黑暗是一件很可怕的事情,尤其是還是在暴雨的天氣。

幾乎什麼也看不見。

想想看,到處雜草叢生,樹木橫斜,石頭遍地的地方,雖然沒有百米的懸崖但是幾十米的陡坡卻到處都是。

嬌滴滴的大少爺,失去了光源,平衡感極差,這個時候他會遭遇什麼?

在一聲淒厲慘叫發生的同時,喻止秋滾下山坡。

而號稱三百六十度無死角,24小時全年無休,風雨雷電永不退縮的攝像頭,停機了。

在這場雨剛開始下的時候。

山上亮起來第三個光源。

第三個光源目標明確的向著兩個挨著的光源靠近。

雲荑很不高興,她的臉皺成一個大包子,憤憤地端著手裡的托盤,真是一群沒有下線的東西。

他們不配吃她的食物!

“雲桑,我們上山幫幫他們吧。太危險了,他們畢竟只是普通的人。”

一向好脾氣的雲荑這次居然也生氣,坐下沒聊幾句就帶著特地給他們做的宵夜打道回府了。

雲桑難得看到雲荑生氣的樣子,也覺得好玩,要不是左手打傘,右手提燈,非要上去戳一下她的小圓臉,但是嘴裡吐出的話卻冰冷冷的。

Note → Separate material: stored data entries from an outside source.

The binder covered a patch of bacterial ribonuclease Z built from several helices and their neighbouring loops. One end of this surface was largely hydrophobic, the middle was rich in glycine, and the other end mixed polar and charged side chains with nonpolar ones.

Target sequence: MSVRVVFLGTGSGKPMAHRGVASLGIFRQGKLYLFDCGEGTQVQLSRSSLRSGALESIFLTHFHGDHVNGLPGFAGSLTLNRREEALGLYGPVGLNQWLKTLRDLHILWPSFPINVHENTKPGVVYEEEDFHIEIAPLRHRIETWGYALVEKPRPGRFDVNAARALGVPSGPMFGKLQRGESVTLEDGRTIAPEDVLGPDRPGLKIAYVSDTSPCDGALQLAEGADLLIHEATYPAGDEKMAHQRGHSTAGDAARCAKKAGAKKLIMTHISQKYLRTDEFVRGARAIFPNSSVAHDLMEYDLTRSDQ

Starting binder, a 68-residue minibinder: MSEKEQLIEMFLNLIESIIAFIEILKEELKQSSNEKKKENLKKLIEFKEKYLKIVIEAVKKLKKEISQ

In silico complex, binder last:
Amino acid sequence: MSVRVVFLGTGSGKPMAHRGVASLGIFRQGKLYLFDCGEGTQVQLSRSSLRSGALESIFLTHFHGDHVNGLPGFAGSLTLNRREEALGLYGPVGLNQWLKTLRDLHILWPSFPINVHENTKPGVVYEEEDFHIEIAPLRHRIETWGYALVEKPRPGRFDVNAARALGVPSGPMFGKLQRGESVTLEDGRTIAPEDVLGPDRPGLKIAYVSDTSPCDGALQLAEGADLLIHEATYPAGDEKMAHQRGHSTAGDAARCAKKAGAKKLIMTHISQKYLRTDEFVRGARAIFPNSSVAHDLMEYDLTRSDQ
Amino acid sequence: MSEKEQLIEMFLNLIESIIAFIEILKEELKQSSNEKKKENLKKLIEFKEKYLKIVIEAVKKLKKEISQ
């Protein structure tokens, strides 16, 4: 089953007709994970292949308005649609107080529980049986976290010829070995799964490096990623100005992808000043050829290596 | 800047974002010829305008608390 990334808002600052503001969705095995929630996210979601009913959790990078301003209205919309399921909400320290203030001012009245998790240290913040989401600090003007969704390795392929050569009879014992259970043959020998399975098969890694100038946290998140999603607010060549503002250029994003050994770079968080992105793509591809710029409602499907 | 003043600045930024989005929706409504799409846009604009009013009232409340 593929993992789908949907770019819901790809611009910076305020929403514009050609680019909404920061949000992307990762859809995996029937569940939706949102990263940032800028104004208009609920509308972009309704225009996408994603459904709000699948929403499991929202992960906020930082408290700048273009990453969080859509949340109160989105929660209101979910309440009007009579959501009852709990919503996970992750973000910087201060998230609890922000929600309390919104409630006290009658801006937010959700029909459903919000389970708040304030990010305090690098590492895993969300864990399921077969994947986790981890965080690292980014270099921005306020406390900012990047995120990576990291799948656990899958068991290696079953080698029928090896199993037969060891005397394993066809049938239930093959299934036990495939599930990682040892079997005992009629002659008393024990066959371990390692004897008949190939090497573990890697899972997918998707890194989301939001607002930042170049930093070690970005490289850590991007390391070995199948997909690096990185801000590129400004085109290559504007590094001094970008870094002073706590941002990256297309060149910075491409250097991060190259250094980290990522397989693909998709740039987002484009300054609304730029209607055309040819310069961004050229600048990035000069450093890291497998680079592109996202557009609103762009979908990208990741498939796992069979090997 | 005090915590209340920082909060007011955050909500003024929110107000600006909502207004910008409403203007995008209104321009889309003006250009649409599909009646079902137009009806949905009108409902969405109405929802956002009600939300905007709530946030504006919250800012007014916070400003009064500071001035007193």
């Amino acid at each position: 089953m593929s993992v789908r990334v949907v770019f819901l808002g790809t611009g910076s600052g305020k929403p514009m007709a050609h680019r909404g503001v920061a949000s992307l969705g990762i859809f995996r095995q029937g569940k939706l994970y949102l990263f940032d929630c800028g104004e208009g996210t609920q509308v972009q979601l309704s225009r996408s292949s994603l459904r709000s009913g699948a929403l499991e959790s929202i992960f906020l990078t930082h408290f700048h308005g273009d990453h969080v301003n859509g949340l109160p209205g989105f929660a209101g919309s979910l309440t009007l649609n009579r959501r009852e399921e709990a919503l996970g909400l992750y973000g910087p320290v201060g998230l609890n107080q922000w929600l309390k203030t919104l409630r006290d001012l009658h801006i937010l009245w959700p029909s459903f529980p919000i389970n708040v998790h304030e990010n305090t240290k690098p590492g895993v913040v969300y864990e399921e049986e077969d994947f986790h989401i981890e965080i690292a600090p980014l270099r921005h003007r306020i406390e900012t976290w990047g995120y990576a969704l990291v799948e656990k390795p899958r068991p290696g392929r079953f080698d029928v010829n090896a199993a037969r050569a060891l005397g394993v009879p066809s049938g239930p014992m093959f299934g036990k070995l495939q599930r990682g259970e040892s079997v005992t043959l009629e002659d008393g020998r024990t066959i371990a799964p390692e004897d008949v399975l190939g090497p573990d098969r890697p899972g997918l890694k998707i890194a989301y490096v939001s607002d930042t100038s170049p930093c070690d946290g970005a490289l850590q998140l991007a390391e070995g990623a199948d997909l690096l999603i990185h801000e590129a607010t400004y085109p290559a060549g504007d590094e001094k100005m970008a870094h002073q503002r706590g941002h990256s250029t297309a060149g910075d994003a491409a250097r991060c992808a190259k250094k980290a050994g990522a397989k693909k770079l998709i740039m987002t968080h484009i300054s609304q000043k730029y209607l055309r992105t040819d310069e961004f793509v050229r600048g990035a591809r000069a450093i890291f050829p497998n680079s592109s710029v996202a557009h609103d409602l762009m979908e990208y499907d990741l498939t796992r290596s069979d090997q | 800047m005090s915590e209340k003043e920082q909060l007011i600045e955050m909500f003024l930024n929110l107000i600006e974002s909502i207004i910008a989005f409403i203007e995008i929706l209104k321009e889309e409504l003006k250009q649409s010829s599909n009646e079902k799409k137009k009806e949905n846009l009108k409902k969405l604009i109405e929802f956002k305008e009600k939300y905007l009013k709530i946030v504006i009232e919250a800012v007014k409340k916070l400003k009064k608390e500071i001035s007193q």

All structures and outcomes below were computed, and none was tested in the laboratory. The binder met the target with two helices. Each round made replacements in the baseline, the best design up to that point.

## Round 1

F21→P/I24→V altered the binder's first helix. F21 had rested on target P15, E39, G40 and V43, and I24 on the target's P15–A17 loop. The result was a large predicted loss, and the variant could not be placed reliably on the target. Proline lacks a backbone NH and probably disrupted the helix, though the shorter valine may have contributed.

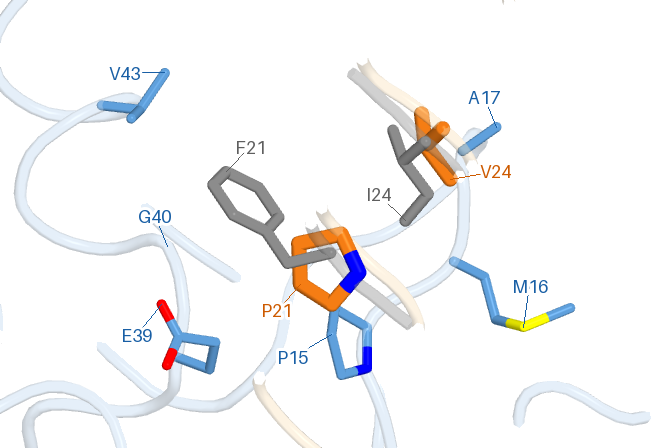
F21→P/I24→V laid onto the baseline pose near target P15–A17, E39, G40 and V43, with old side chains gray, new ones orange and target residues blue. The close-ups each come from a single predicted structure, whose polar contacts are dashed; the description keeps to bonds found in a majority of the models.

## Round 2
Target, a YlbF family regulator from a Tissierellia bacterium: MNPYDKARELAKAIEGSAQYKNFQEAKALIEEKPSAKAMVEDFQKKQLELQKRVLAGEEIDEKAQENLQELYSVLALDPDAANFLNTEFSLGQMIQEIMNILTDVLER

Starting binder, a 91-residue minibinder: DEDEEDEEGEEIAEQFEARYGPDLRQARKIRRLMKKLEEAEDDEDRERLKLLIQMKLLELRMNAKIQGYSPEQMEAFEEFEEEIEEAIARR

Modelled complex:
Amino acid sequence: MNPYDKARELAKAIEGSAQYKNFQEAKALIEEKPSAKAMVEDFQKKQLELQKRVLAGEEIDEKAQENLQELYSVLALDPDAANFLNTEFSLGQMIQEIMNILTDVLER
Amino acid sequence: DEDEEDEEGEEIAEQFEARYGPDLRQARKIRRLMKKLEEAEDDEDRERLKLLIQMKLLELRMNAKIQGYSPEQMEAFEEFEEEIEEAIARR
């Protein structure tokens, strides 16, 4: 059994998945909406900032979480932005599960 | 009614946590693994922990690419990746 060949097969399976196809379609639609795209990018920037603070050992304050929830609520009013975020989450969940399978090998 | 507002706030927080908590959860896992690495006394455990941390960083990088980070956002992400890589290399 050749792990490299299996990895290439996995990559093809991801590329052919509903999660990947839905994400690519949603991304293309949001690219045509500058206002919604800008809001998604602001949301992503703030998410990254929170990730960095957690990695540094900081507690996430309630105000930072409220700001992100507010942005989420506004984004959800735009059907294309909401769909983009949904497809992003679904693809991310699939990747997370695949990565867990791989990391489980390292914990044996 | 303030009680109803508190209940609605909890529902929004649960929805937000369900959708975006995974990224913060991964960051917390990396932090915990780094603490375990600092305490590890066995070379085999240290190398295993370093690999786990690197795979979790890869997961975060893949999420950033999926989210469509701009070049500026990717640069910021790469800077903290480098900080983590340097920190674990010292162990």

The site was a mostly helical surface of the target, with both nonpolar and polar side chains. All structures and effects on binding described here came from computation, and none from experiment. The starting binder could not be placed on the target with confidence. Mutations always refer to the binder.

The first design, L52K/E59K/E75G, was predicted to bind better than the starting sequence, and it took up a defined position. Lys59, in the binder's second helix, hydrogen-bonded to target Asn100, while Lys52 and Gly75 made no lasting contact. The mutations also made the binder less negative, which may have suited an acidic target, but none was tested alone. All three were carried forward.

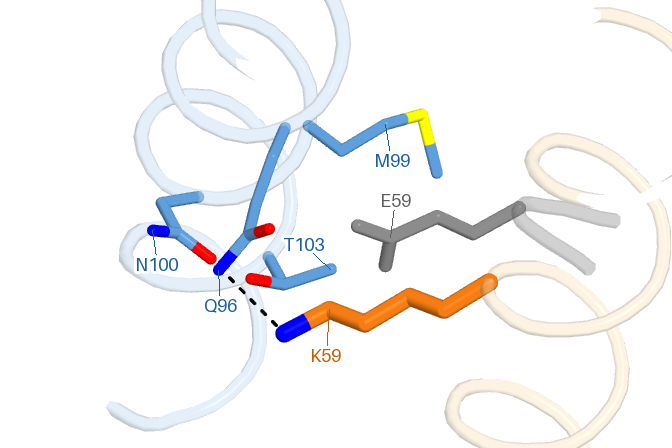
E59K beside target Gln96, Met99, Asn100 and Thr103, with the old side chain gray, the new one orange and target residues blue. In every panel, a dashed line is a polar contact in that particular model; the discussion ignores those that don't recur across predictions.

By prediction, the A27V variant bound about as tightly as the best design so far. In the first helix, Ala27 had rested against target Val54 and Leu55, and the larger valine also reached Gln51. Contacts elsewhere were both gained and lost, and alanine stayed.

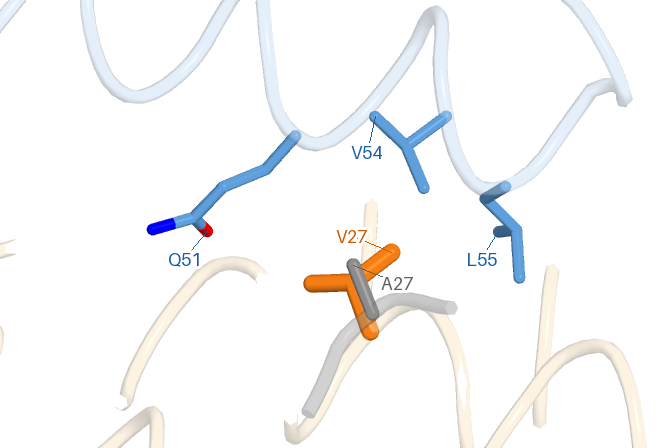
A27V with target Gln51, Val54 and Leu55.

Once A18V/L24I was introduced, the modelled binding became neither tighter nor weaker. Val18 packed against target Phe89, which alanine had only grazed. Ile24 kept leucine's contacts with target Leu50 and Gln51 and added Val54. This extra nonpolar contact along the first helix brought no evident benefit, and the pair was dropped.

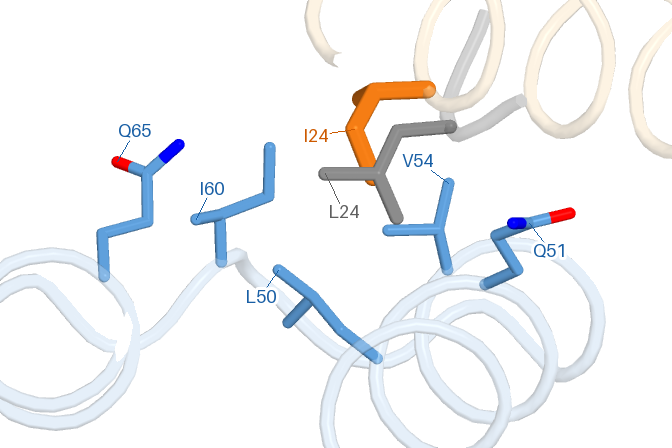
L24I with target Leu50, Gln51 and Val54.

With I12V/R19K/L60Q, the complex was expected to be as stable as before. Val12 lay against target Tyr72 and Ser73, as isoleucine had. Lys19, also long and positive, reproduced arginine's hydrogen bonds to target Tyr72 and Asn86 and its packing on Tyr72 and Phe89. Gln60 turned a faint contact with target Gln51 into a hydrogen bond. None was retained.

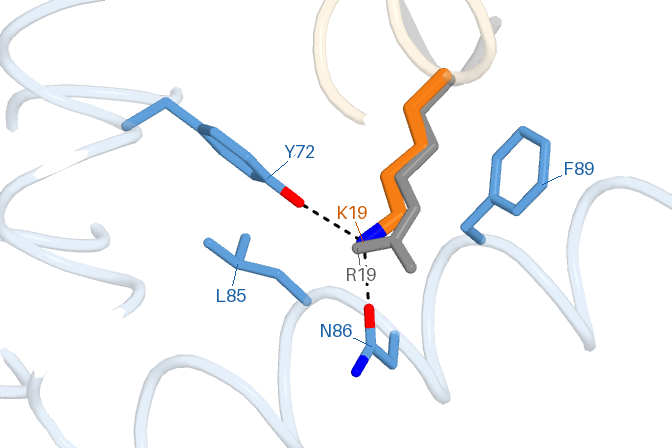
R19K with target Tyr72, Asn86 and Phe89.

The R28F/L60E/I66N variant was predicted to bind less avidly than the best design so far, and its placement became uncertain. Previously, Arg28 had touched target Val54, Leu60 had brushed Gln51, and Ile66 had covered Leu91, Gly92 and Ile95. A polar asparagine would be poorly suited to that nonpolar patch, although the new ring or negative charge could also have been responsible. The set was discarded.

“雲荑,咱們倆不懂這些,所以沒有參與,他們是雲裳,雲綺商量的結果,你覺得她們不會想到這些嗎?”

雲桑不急不緩,思路清晰,她永遠會做一個理性大於感性的人,她也瞭解她們。

這次節目辦的可以說是更糟糕,沒有一點意思,要不是主辦方別有用心,在這一次之後就再無後續。

曾經做過戰地記者的杜空宇是一個極度迷信的人,她厭惡一切與“死”有關的東西,但是這次只有四個人。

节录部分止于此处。